Na época, Curitiba oferecia alguns incentivos interessantes para a área das artes. “Quando chegamos à cidade, vimos que, apesar de algumas pessoas entusiasmadas com o projeto — como por exemplo, o ex-governador Jaime Lerner, que é um notório cinéfilo e que nos recebeu com muita simpatia — não tínhamos muito apoio da comunidade política e artística local, talvez por sermos percebidos como outsiders”, explica Flávia Rocha, cofundadora da escola e diretora de comunicação. “De qualquer forma, montamos a AIC (então AICC – com o “C” de Curitiba) sem nenhum recurso público, apostando todas as fichas no potencial da escola e em sua capacidade de se autossustentar”.

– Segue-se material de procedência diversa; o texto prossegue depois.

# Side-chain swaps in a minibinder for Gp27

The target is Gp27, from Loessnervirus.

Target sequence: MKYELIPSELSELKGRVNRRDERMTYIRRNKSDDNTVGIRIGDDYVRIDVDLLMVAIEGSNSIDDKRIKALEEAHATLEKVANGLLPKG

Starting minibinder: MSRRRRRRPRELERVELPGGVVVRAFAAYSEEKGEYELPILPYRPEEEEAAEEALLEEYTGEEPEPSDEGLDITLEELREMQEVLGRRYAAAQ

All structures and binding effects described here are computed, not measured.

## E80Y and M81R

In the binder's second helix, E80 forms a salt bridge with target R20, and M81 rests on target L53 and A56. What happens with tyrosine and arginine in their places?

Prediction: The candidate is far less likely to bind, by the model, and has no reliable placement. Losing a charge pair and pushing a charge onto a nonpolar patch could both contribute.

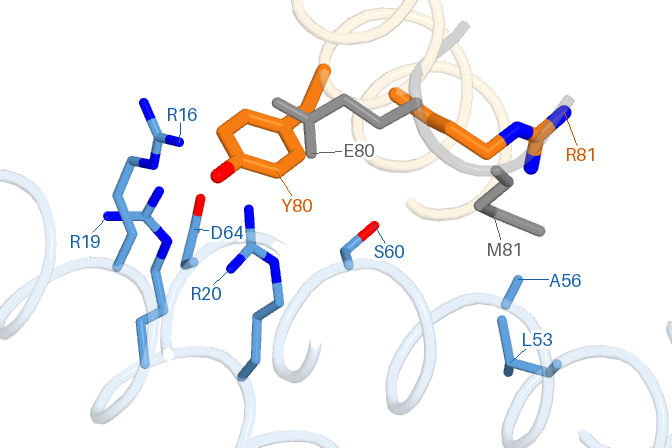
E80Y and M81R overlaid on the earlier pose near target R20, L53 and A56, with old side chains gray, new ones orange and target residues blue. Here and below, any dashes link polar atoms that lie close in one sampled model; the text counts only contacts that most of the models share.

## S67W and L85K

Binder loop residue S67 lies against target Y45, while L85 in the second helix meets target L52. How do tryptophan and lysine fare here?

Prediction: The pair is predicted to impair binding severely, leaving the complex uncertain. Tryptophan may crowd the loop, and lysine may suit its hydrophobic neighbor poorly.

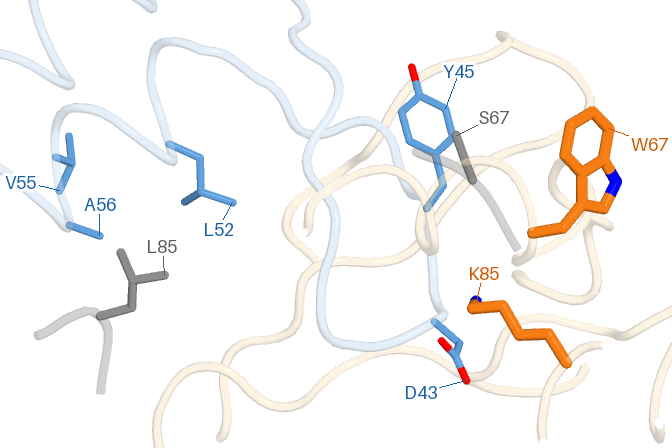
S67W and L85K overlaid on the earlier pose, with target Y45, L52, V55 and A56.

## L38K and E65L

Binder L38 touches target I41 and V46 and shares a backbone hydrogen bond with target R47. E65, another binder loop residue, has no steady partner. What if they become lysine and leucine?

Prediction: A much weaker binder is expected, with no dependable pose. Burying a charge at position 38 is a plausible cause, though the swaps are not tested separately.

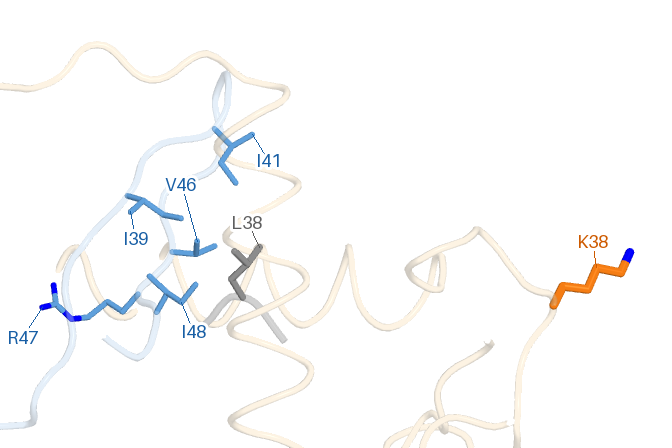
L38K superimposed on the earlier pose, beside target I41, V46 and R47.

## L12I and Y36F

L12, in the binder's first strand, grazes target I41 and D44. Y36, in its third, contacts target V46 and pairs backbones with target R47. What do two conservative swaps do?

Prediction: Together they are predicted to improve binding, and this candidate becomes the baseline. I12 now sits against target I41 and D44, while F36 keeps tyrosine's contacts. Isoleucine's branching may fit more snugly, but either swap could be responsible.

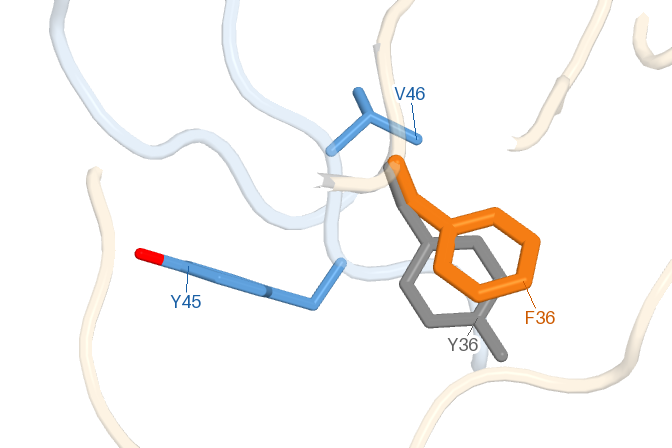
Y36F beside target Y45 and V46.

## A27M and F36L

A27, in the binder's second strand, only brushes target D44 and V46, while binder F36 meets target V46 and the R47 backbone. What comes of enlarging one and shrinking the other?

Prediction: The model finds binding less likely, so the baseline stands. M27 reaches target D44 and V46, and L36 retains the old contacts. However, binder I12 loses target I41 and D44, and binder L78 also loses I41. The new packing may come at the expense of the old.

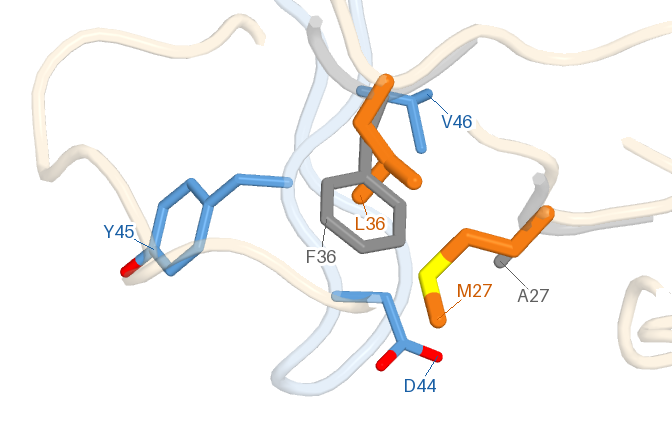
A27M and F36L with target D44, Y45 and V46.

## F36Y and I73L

De acordo com Steven, em seu início a escola em Curitiba manteve muitos dos elementos da visão original, que incluía um primeiro ano de estudos chamado Craft, seguido por outro ano em um laboratório de produção dos próprios alunos (Lab 2), no qual eles poderiam ter experiências de trabalho. Ao mesmo tempo, a Lab 1 seria uma empresa produtora, em que os professores trabalhariam e os alunos atuariam como estagiários.

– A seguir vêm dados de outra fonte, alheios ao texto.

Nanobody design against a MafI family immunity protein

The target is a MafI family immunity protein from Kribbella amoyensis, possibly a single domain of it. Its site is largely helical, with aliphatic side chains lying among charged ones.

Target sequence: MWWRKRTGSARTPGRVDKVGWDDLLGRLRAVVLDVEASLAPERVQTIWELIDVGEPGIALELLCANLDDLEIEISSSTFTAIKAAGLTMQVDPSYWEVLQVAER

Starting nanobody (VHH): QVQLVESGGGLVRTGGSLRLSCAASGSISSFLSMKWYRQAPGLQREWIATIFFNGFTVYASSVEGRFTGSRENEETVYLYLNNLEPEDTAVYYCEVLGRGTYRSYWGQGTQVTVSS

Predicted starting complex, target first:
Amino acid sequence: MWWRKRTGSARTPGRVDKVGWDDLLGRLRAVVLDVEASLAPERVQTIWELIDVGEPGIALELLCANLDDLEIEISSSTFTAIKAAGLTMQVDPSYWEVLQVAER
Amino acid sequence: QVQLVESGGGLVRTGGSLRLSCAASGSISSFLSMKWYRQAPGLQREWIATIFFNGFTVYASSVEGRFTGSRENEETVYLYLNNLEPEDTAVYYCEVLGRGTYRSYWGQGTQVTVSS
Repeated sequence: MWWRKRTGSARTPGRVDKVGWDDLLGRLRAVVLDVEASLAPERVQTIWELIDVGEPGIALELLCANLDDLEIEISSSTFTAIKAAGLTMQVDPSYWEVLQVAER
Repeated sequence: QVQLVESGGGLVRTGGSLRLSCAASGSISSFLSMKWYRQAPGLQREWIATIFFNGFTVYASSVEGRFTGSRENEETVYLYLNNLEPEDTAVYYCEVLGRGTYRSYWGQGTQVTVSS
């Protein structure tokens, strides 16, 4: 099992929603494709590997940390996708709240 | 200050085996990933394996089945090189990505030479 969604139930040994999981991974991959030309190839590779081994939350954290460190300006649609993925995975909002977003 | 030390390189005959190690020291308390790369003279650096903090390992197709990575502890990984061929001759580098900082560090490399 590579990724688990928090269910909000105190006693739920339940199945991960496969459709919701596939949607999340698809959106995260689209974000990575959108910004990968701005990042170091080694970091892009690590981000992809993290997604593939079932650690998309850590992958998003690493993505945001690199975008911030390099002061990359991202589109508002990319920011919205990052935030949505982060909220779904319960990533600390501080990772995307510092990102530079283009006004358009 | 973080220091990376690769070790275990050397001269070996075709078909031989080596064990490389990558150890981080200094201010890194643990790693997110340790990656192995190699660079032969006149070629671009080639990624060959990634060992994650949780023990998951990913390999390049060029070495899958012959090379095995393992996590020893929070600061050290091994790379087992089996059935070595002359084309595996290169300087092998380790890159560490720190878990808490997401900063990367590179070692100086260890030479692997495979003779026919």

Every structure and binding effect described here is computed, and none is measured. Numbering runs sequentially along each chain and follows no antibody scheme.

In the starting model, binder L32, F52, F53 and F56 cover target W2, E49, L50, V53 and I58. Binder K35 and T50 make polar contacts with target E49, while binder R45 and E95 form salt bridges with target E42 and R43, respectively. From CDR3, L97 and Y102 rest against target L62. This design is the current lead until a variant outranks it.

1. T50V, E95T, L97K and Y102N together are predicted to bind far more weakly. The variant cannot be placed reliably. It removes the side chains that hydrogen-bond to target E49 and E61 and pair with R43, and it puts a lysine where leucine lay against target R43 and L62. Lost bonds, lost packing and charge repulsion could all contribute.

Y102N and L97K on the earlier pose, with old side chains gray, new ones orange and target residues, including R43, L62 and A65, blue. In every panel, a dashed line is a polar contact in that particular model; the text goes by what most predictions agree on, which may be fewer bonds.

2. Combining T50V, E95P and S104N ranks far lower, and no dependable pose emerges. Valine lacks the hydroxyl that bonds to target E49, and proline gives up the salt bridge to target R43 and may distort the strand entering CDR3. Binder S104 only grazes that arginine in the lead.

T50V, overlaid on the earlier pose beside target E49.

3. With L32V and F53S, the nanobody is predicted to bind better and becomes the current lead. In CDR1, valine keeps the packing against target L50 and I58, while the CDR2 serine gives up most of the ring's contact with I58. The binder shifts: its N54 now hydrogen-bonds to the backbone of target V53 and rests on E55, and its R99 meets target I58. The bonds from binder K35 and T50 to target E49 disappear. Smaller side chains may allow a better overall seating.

“Mas o que descobrimos, ao chegar em Curitiba, é que as pessoas realmente precisavam de uma escola de cinema prática, porque na época não existiam no Brasil cursos voltados para a formação profissional fora do espaço das universidades, cursos que fossem mais extensos do que workshops”, explica.
A carência de ensino prático ou técnico na área audiovisual, nos moldes propostos pela Academia Internacional de Cinema e tendo como foco a formação de profissionais, foi o fator decisivo para lançar o empreendimento no país. “Vimos uma grande oportunidade de desenvolver um trabalho que tivesse impacto. Tínhamos uma visão — e agora tínhamos que convencer ‘o mundo’ de que era possível montar uma escola de cinema no Brasil. O mercado estava começando a dar os primeiros sinais de retomada. Então, não podia ser um momento melhor”, conta Flávia.

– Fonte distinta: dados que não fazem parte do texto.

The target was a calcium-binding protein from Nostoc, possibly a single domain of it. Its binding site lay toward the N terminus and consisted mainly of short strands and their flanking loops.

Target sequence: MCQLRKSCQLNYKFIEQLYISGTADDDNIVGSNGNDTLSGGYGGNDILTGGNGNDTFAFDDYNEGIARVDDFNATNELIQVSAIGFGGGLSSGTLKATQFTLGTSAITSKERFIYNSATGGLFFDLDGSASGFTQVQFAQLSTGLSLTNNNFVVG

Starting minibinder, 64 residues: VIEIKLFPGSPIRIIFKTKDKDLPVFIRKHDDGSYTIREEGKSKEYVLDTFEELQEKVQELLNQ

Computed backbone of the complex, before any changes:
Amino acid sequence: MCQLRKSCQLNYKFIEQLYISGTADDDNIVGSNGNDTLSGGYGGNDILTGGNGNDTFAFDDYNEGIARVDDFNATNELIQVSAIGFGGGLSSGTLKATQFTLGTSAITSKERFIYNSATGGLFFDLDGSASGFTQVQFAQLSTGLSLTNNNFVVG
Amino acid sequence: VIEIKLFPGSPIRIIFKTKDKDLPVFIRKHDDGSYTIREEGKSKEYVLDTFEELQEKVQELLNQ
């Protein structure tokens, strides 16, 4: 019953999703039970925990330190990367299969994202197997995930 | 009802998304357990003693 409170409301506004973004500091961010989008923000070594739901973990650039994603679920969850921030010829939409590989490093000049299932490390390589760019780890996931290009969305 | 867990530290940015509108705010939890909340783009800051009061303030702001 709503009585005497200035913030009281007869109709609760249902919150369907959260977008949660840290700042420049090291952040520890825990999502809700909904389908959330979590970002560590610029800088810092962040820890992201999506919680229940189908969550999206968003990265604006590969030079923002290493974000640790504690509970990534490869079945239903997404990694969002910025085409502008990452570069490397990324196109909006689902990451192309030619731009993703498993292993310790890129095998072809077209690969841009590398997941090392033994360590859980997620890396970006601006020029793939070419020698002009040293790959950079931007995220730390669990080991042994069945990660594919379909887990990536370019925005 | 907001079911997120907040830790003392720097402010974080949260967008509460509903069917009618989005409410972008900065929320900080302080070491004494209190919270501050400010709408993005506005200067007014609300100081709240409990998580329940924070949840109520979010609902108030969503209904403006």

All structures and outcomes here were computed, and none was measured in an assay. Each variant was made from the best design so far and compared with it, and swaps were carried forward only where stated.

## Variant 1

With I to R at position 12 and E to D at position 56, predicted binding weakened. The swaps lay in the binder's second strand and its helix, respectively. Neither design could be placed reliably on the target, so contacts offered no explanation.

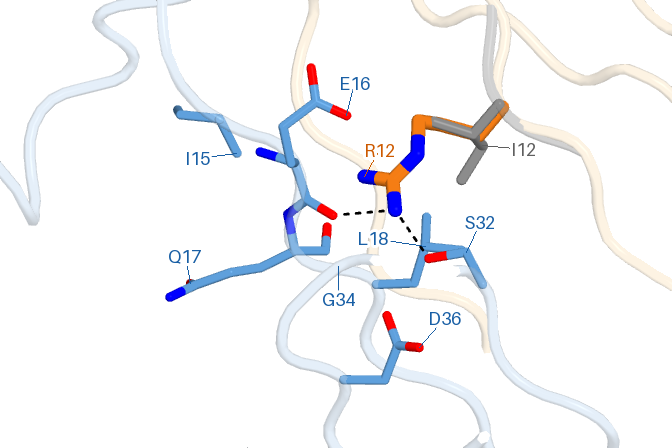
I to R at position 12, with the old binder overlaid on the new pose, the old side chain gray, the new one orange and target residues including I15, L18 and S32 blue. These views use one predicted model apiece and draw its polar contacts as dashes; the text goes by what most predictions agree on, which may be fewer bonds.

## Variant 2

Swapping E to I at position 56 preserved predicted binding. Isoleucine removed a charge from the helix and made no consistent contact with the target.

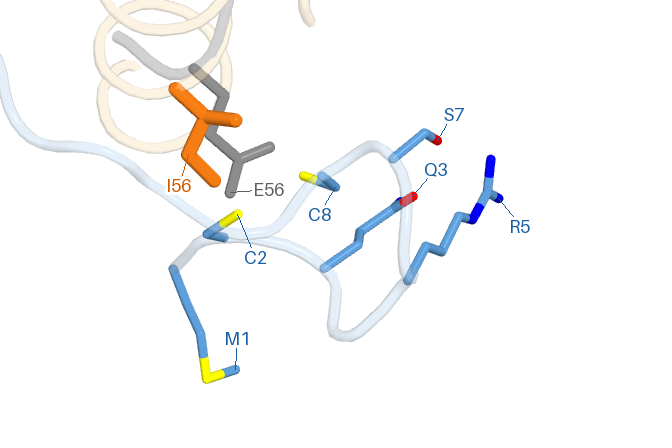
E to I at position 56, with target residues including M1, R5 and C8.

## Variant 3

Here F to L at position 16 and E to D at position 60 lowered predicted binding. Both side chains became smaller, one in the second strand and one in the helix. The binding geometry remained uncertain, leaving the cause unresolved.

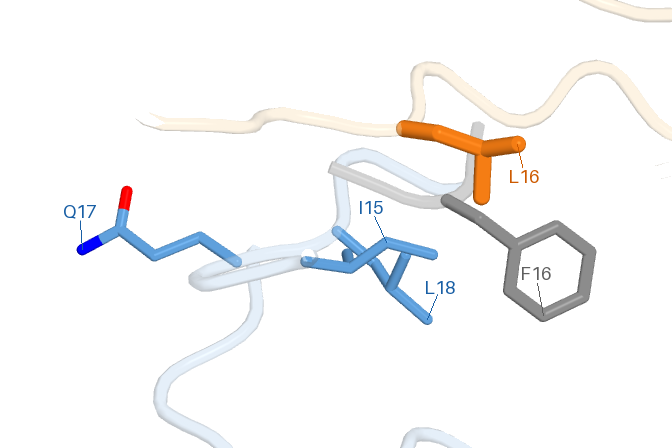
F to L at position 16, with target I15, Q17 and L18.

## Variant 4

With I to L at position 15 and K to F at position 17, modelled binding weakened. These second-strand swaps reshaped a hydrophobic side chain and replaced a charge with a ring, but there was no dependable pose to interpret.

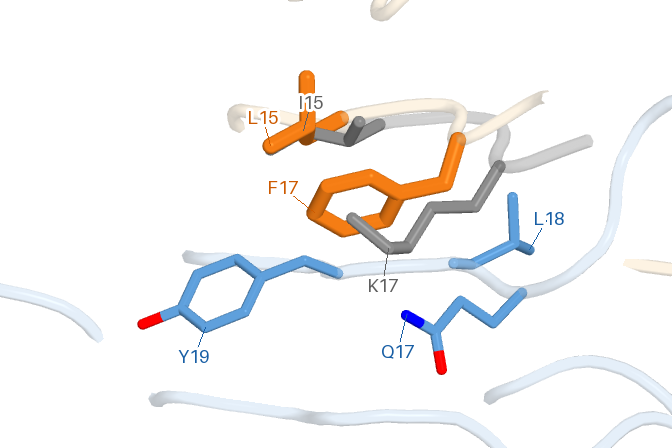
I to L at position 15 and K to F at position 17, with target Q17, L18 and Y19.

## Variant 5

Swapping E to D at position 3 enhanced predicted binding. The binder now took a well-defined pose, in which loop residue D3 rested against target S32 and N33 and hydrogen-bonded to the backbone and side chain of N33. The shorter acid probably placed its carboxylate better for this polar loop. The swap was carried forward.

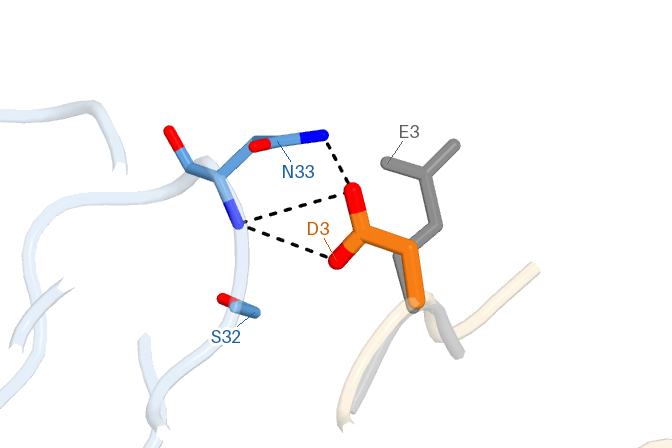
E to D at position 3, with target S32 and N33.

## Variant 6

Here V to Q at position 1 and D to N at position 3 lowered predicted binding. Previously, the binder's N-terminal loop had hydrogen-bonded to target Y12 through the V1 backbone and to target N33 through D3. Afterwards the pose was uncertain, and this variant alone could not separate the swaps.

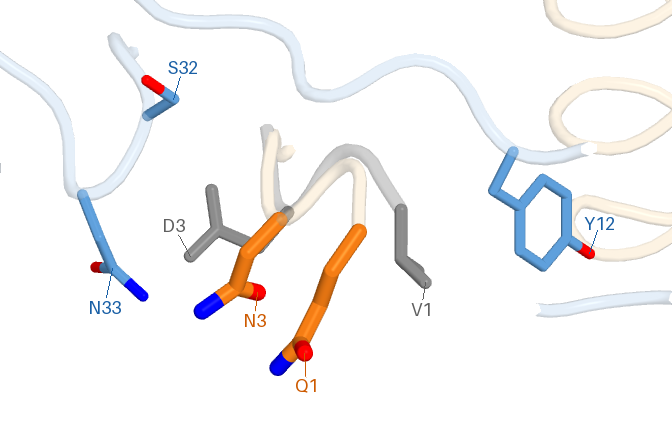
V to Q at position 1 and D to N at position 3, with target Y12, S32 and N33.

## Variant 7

Um ano e meio depois da abertura da escola em Curitiba, com os cursos já bem formatados e uma rede de relacionamentos maior, a AIC migrou para a capital paulista. “Foi lá que a AIC floresceu. Mesmo uma cidade imensa como São Paulo carecia de uma escola prática na área de cinema”, diz Flávia. Essa expansão para outros estados (inclusive com a abertura da filial no Rio de Janeiro, em 2015) está no DNA da escola. “Lembro que, no meu discurso na festa de abertura da AIC em Curitiba, eu disse que esperava que um dia fossemos vistos não como loucos em tentar fomentar o cinema no Brasil, mas como visionários. Eu imaginava que pudéssemos ir além, mas para onde exatamente, era difícil de saber com precisão naquele momento”.
Desafios e conquistas
Um dos maiores obstáculos, de acordo com Steven, foi lidar com a burocracia. “Algum dia ainda vou escrever um livro sobre fazer negócios no Brasil. É muito diferente dos Estados Unidos: muito mais burocracia, com leis que não apoiam os empreendedores. Fora isso, acredito que um dos maiores desafios foi ter criado a escola não como empresário ou administrador, mas como cineasta e educador. Tive muito a aprender. E o que aprendi, rapidamente, foi que precisava contratar pessoas que soubessem mais do que eu, cada um em suas áreas específicas”.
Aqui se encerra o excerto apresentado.